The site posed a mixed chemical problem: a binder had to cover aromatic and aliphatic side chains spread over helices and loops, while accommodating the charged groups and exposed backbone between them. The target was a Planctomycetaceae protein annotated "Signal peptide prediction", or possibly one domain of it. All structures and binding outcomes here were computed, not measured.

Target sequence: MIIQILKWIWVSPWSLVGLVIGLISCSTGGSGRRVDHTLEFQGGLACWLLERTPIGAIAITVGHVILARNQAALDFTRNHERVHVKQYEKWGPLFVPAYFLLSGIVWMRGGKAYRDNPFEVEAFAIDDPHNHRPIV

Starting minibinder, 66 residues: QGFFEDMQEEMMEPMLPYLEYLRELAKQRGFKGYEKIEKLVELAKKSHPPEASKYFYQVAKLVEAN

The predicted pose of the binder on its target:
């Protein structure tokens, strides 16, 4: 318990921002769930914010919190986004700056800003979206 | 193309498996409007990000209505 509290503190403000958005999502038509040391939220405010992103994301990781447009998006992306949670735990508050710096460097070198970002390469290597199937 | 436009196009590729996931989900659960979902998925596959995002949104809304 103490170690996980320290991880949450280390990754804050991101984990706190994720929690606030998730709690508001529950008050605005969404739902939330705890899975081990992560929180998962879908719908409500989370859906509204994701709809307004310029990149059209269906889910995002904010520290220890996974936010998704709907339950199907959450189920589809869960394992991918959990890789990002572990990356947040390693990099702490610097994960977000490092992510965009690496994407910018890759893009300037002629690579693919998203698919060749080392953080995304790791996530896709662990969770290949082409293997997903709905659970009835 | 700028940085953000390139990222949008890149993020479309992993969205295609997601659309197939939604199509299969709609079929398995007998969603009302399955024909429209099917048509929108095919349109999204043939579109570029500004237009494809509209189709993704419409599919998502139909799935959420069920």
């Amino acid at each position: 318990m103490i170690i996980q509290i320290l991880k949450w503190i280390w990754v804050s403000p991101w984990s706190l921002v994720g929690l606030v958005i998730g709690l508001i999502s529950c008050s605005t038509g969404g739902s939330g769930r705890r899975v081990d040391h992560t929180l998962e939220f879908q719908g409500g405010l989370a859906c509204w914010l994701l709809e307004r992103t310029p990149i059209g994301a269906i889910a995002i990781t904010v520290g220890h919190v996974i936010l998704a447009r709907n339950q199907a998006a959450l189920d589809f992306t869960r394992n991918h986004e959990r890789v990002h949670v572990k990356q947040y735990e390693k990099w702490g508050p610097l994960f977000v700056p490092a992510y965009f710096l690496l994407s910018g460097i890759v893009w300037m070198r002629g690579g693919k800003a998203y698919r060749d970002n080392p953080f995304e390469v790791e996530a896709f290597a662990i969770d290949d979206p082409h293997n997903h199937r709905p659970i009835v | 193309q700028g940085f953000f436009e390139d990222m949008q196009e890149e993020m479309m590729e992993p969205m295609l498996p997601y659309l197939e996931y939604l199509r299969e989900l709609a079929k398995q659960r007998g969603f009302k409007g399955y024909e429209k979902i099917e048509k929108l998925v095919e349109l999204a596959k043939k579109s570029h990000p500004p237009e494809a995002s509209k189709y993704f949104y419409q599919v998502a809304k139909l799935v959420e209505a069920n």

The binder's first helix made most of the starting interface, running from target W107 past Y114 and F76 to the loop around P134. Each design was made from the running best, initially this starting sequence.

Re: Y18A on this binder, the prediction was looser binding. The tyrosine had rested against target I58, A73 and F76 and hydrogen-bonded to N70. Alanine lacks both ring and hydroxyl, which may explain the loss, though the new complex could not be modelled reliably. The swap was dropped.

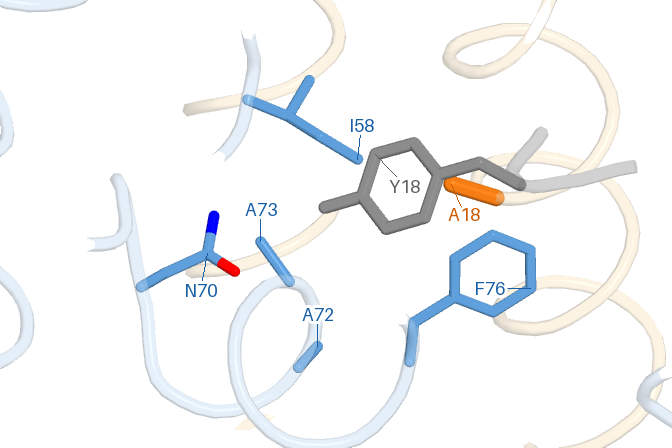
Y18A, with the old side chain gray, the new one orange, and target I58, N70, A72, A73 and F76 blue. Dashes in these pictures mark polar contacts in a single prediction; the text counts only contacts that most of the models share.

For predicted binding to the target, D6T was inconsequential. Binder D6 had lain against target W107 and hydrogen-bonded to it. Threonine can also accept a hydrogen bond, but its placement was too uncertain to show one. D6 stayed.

----------

WHAT YOU WILL DO >> Read through the material above, and whenever a line contains "sequence", copy it.

REPLY >>
Target sequence: MIIQILKWIWVSPWSLVGLVIGLISCSTGGSGRRVDHTLEFQGGLACWLLERTPIGAIAITVGHVILARNQAALDFTRNHERVHVKQYEKWGPLFVPAYFLLSGIVWMRGGKAYRDNPFEVEAFAIDDPHNHRPIV
The binder's first helix made most of the starting interface, running from target W107 past Y114 and F76 to the loop around P134. Each design was made from the running best, initially this starting sequence.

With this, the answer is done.